You notice that using the Z-score method for a particular data set is yielding too many outliers. What modifications can you make to the method to reduce the number of outliers detected?
- Decrease the Z-score threshold
- Increase the Z-score threshold
- Use the IQR method instead
- Use the modified Z-score method instead
Increasing the Z-score threshold will mean fewer points will exceed it, thus fewer outliers will be identified.
A market research survey collects data on customer age, gender, and preference for a product (Yes/No). Identify the types of data present in this survey.
- Age: continuous, Gender: nominal, Preference: ordinal
- Age: nominal, Gender: ordinal, Preference: interval
- Age: ordinal, Gender: interval, Preference: ratio
- Age: ratio, Gender: ordinal, Preference: nominal
Age is a continuous data type because it can take on any value within a range. Gender is nominal as it's categorical with no order or priority.

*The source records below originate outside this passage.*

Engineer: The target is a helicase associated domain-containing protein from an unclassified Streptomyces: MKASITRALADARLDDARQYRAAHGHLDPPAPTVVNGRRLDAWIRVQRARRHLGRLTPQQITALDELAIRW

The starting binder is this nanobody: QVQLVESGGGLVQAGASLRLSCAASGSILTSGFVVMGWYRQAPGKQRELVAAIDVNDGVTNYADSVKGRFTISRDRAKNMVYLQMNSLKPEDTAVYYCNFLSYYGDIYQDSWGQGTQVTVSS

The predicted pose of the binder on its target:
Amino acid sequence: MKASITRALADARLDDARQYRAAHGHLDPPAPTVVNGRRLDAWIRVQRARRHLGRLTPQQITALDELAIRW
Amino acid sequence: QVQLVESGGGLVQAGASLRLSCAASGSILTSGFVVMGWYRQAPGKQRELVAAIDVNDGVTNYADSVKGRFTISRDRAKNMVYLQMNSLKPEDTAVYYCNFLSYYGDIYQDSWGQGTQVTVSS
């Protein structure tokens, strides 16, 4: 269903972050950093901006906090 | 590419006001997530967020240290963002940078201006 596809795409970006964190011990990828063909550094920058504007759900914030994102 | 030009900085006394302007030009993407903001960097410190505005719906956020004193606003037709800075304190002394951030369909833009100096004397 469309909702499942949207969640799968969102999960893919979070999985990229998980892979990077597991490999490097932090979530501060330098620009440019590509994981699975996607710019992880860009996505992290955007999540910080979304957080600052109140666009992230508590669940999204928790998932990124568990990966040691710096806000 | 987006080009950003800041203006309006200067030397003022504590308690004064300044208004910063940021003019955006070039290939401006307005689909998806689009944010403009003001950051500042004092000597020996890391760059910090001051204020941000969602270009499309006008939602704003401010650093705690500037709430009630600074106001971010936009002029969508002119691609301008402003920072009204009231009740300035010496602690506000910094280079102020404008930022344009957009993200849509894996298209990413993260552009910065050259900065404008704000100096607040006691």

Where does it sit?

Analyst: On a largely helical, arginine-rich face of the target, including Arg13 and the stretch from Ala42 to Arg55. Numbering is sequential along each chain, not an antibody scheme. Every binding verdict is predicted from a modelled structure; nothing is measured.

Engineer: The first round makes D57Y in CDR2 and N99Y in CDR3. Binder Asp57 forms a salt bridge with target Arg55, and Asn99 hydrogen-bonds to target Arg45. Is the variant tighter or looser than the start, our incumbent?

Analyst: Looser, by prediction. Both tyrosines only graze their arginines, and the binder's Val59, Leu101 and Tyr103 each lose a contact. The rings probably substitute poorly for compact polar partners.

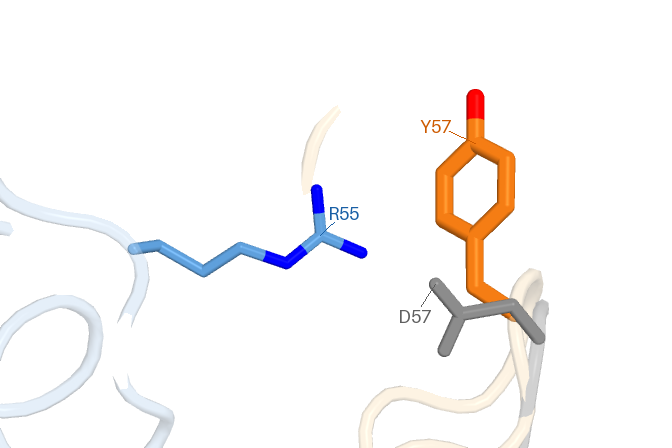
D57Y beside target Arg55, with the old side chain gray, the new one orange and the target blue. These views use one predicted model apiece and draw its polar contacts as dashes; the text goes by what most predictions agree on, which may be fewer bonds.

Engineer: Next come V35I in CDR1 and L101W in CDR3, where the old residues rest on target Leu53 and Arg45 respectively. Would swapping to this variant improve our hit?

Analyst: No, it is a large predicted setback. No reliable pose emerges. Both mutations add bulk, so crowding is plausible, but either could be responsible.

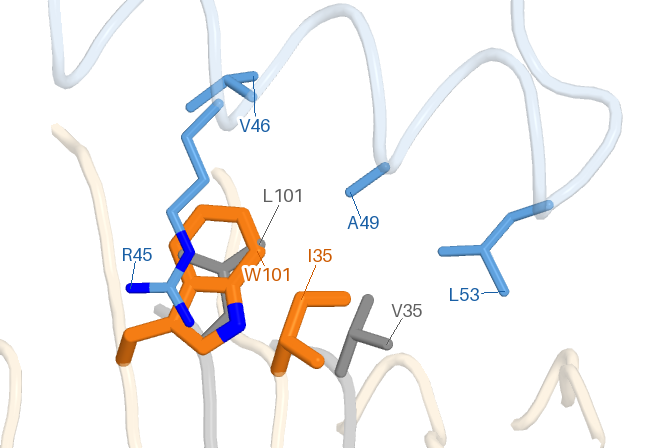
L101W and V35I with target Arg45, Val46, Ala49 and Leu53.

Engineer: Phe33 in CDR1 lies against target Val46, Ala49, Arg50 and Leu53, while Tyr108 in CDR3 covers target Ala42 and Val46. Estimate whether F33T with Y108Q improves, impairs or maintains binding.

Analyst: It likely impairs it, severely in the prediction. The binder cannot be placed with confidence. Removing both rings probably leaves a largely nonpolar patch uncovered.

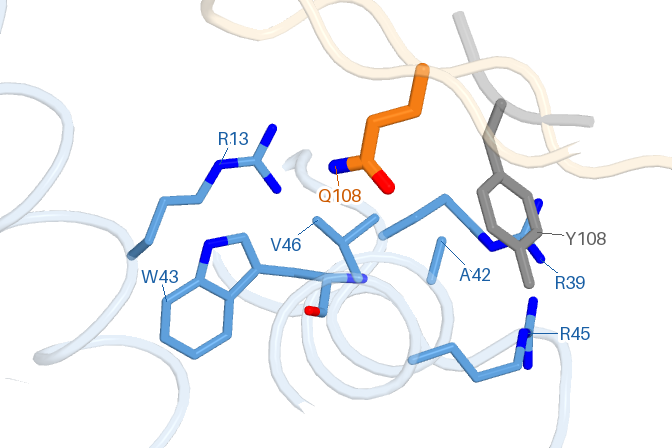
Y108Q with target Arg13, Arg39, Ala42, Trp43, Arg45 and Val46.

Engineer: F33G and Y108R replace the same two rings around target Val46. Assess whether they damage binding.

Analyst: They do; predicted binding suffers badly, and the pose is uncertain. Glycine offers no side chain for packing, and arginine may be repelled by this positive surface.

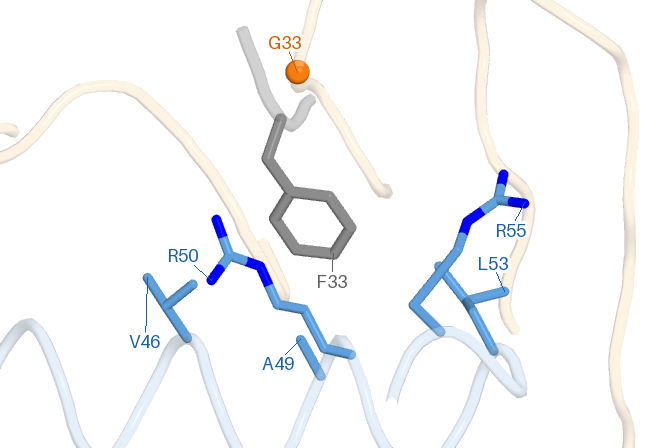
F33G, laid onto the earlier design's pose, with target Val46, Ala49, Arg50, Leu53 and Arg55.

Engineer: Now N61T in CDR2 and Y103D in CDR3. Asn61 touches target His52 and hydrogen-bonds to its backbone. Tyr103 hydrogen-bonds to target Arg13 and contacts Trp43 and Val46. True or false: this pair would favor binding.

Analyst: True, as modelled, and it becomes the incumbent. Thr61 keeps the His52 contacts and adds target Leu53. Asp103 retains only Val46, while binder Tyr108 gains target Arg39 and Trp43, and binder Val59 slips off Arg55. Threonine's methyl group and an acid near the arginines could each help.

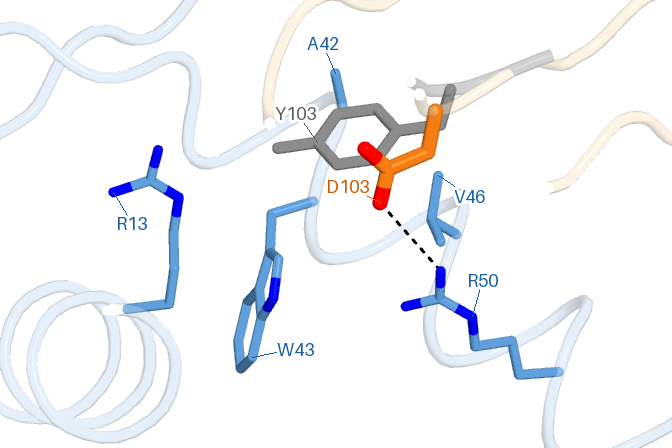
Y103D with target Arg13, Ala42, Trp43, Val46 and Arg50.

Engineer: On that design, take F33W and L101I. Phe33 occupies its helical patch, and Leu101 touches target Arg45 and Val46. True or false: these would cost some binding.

Preference is ordinal as it's categorical with a clear order (Yes is preferred to No).
If the variance of a data set is zero, then all data points are ________.
- Equal
- Infinite
- Negative
- Positive
If the "Variance" of a data set is zero, then all data points are "Equal". Variance is a measure of how far a set of numbers is spread out from their average value. A variance of zero indicates that all the values within a set of data are identical.
As a data scientist, you've realized that your dataset contains missing values. How would you handle this situation as part of your EDA process?
- Always replace missing values with the mean or median
- Choose an appropriate imputation method depending on the nature of the data and the type of missingness
- Ignore the missing values and proceed with analysis
- Remove all instances with missing values
Handling missing values is an important part of the EDA process. The method used to handle them depends on the nature of the data and the type of missingness (MCAR, MAR, or NMAR). Various imputation methods can be used, such as mean/median/mode imputation for MCAR or MAR data, and advanced imputation methods like regression imputation, multiple imputation, or model-based methods for NMAR data.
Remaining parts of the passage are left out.